上回說到福建耿精忠已經納降,還剩了平涼王輔臣一路。

這王輔臣原是大同料某的健兒,綽號馬鷂子,順治最為賞識。

後來隨著洪經略入滇,便隸在三桂戲下。順治因他在滇有功,便補了平涼提督。輔臣面貌白皙,眉如臥蠶。本來卻是姓李,王進朝撫他為子,又將女兒招他為婿,從此便改姓為王。他在大同的時候,卻算得一員勇將。到得姜瑰降清,大同自然被清兵蹂躪,輔臣沒入奴籍,那裡還顧得來結髮妻子?王氏雖則出身寒儉,倒也能知大體,料定輔臣被掠,存亡死活未可預卜。

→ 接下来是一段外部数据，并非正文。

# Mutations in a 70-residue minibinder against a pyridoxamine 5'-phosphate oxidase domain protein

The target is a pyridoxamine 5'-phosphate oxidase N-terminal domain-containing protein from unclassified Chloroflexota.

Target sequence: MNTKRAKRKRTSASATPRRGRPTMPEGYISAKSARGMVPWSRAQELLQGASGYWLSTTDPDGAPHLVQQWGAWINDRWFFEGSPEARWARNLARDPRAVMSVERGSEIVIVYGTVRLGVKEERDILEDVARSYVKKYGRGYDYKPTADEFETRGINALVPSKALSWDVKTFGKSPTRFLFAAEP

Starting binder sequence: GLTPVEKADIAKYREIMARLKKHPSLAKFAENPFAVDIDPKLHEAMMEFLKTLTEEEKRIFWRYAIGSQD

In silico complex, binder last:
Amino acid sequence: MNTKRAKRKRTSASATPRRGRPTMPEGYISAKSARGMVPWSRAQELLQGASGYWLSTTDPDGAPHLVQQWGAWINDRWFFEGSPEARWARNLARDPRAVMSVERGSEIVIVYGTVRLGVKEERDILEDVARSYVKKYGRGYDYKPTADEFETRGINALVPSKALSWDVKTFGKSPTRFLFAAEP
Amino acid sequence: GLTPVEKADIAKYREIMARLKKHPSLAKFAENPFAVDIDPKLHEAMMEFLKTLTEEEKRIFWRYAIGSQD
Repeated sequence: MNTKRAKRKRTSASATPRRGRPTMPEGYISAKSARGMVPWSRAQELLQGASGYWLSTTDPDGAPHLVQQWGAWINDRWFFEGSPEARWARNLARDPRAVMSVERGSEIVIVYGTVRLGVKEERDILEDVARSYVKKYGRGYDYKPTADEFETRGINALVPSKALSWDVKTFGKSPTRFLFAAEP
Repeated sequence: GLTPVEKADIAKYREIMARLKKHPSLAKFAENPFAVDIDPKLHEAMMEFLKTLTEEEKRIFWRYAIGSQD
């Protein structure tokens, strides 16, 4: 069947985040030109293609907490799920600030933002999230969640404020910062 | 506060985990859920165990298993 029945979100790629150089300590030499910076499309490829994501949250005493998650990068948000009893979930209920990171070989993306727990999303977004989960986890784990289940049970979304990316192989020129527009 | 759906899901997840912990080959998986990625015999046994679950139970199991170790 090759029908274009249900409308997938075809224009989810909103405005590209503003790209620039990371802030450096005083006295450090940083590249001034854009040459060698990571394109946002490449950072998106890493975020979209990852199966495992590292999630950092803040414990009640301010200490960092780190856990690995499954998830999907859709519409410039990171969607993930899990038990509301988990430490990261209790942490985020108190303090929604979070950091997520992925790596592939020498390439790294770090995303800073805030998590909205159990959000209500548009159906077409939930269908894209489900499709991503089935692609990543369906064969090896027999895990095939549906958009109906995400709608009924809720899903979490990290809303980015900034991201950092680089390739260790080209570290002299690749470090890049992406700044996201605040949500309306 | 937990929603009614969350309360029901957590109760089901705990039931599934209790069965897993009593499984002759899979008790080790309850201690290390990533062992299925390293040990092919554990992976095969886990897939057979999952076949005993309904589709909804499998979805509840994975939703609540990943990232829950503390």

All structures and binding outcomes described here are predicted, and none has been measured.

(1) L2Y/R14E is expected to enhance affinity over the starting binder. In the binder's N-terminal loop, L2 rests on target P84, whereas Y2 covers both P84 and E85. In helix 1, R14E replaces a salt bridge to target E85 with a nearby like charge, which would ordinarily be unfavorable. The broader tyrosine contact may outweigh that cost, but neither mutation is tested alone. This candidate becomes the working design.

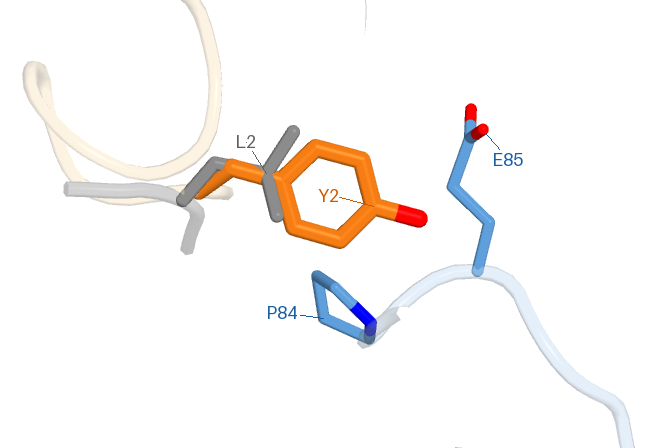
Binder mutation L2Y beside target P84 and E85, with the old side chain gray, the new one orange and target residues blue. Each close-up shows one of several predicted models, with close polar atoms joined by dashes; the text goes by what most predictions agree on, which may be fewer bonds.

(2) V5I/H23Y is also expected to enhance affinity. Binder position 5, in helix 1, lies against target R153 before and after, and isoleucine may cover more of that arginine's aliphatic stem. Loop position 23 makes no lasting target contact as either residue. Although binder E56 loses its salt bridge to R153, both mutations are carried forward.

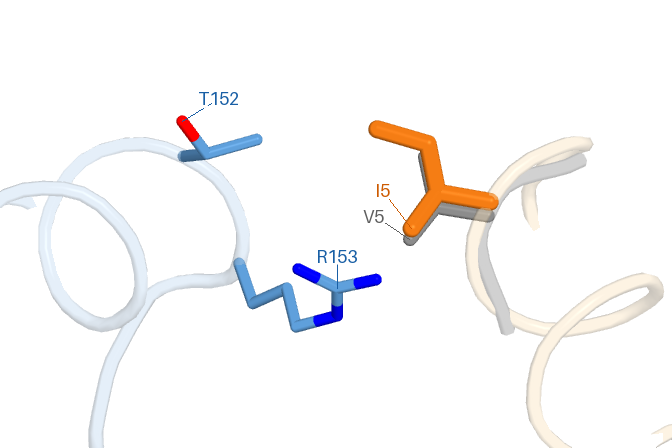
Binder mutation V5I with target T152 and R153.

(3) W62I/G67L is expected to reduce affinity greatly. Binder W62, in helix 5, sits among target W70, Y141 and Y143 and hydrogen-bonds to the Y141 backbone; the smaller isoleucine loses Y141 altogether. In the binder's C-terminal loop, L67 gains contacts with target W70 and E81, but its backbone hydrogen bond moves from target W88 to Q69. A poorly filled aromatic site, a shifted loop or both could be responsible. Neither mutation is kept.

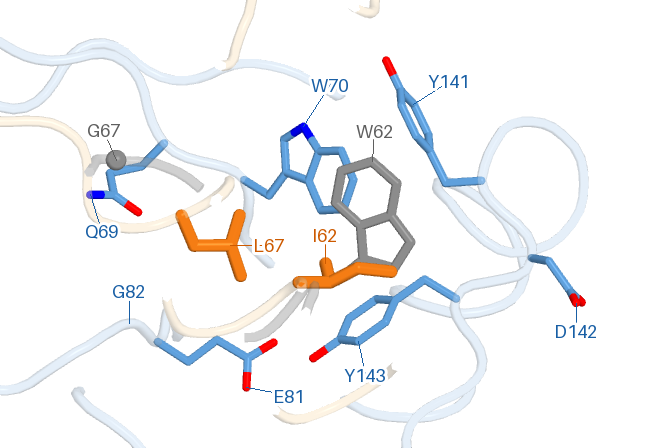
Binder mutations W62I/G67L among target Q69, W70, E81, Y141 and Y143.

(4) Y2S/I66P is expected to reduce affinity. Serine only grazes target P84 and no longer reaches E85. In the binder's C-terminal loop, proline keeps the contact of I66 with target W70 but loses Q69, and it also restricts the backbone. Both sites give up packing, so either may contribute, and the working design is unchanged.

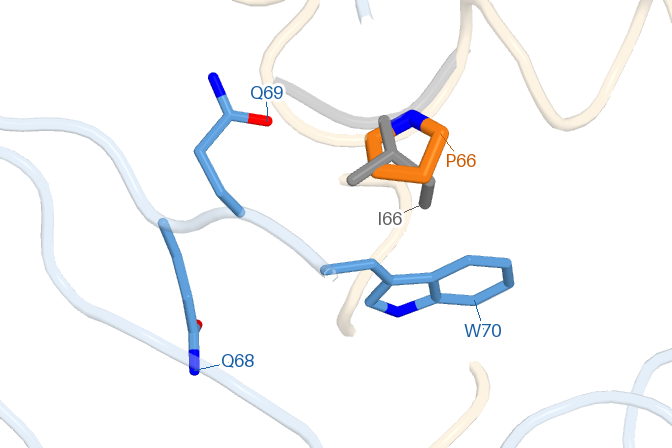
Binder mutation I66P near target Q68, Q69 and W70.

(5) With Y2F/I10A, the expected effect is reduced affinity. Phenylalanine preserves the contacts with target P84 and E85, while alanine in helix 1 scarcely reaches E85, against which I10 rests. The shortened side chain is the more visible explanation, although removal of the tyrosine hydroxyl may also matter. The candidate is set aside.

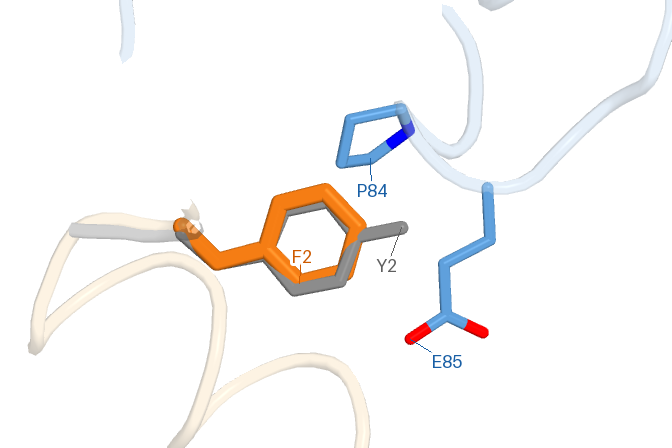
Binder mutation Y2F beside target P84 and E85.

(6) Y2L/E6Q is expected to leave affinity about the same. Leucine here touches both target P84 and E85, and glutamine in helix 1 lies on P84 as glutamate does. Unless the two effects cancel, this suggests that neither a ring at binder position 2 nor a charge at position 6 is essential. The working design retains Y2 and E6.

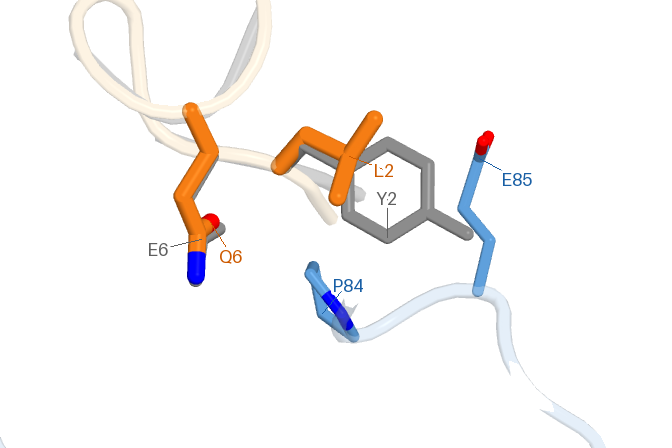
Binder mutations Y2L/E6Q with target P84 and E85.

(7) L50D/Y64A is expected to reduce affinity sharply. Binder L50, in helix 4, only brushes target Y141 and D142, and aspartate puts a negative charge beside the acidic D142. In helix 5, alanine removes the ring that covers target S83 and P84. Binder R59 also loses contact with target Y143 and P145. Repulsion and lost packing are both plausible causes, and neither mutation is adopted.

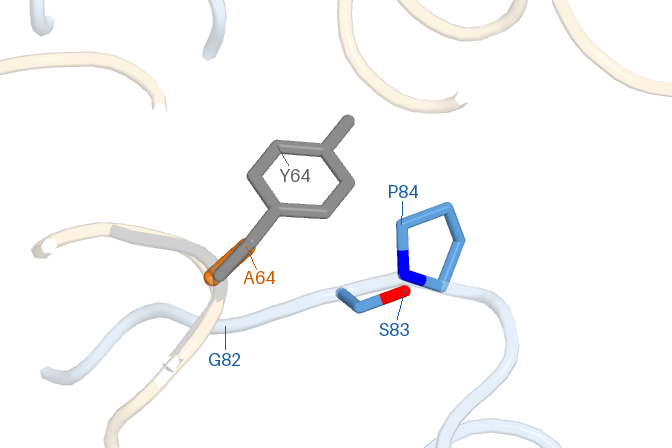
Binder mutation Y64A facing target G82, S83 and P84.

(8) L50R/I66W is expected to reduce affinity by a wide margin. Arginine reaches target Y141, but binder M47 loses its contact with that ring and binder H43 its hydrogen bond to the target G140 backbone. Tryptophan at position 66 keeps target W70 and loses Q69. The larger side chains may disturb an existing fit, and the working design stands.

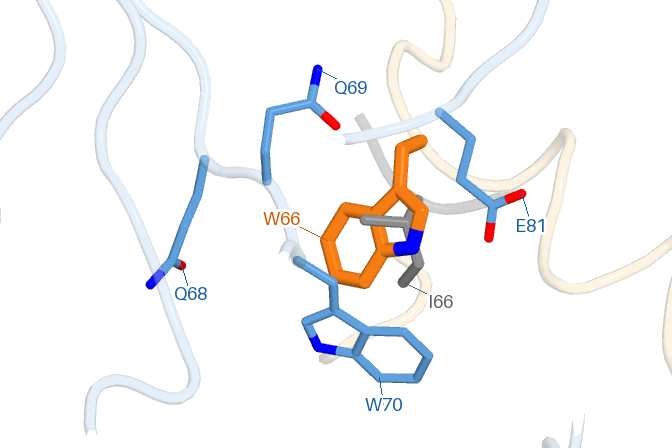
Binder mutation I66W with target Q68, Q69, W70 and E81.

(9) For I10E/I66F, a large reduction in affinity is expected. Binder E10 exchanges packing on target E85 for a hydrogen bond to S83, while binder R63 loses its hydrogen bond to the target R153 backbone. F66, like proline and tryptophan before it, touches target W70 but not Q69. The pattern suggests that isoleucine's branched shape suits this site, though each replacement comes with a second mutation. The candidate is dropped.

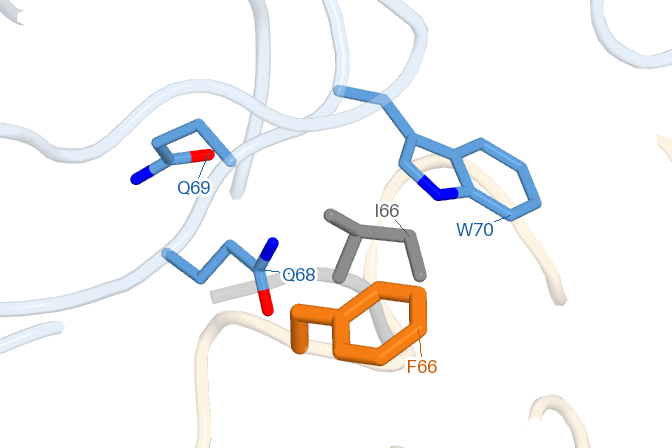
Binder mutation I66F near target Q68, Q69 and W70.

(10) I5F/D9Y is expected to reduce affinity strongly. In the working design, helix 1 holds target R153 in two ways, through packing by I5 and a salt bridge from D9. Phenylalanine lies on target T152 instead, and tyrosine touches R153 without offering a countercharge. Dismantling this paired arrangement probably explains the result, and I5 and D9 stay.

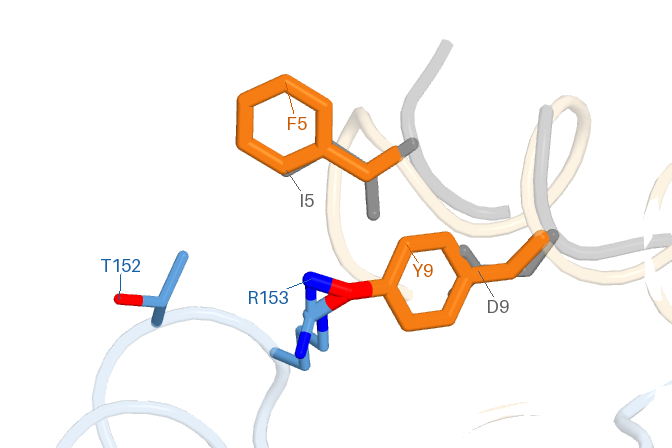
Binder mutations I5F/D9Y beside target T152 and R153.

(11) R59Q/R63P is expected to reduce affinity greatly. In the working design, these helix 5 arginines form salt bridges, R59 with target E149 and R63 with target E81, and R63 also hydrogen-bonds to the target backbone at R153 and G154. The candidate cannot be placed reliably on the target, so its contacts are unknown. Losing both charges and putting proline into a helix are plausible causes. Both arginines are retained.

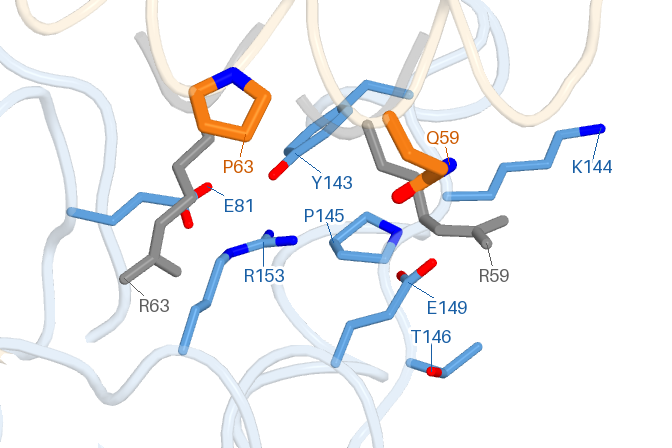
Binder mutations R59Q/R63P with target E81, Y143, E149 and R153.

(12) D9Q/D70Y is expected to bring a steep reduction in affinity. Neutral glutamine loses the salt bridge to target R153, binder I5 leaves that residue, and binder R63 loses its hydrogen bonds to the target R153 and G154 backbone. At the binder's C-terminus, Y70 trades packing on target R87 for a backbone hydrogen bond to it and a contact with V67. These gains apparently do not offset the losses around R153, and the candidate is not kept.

進朝歸入叛黨,田廬家室,蕩析一空,東竄西逃,苟延著這條苦命。若使一朝被辱,如何對得起輔臣?偏是這班無恥的婦人,情願獻身清營,供那北兵玩弄,偶然分得一金一帛,便覺得滿面驕矜,還要替那北兵遍做雉媒,玷人清白。大同的貞魂毅魄,卻也項背相望。王氏處此環境,只得學那匹夫匹婦,自經溝瀆了。進朝草草收拾,寄梓僧舍,總說輔臣是呂溫侯的後身,不怕不達,只怕不得其死。果然順治在奴籍中拔他做頭等待衛,從徵河南等處。奏凱以後,乘便到大同一轉,卻仍扮做一個落魄的人,走到從前進朝的舊居。只見蔓草荒煙,映著頹垣一角,連幾家鄰舍,均已一無孑遺。輔臣倀倀何之,卻遇著一箇舊伍,現充營中鼓卒。看見輔臣風塵憔悴,不免有綈袍之感,便邀他回營一飯,暫度今宵。輔臣也想趁此探聽進朝,與舊伍在譙樓閒話。那舊伍告訴他進朝近況,已搬在城外三家村上,你的嫂子,如何艱苦,如何節烈,靈柩是進朝管著。輔臣不聽猶可,聽罷以後,哇的一聲哭了出來,說道:“老兄,時候尚早,何妨帶我城外一行?”

舊伍因為職守所羈,不肯答應。輔臣央求再四,便託了一卒替代,同輔臣一路走來。堞影參差,笳聲悲壯,黑魆魆平蕪一片,便是昔日戰場。看看挨出城門,益覺杳無人跡。約莫有二三里光景,只見東倒西歪有幾間破屋,屋內露出一點燈光。舊伍把門敲了幾聲,只聽一個帶咳帶問的口音道:“是什麼人?”

輔臣接應道:“王輔臣回來了。”

呀的一響,早看見一個蒼髯老者。輔臣二人踏進了門限,代老者閉戶攜燈,走入屋內,只有一灶一榻,還是破舊不堪。輔臣拜了下去道:“父親,孩兒遠離膝下,負罪深重了。”

進朝道:“這也不必說起,你既然能夠回來,小女的遺骸,老朽便有了交代。

只是老伴也故世了,孤孤伶伶,剩我一身。你究竟現在何處?

還是當兵,還是做工?“

輔臣急於要見妻柩,想同進朝連夜到寺。進朝道:“陰陽隔重板,你也見她不來了。老朽夜間也行走不便,明日罷。”

那舊伍說要辭別,輔臣道:“且慢。”

從身邊取出一錠銀子,約有六七兩重,交給舊伍道:“你去買點酒肉吃吃罷!”

舊伍道:“我看老哥光景,並不有餘,何敢領此厚惠?”

二人一再推讓。進朝道:“時候不早了,你也不必進城,明日與我們到寺裡走遭。”

舊伍也猜不出輔臣的情形,想乘機聽他幾句。三人在床沿上坐著,輔臣把前後際遇說了一遍,進朝自然快活,那舊伍也從此跟著輔臣了。當夜也拜進朝為義父,取名王吉貞,同輔臣算是弟兄呢。

輔臣次朝,在店裡買點香燭楮紙,與進朝、吉貞同往僧寺。

全是蛛絲幅糞,護著三尺桐棺。吉貞相幫點燭焚香,輔臣拜了幾拜。想到從前結褵的時候,彼此年貌相當,總想同偕白首。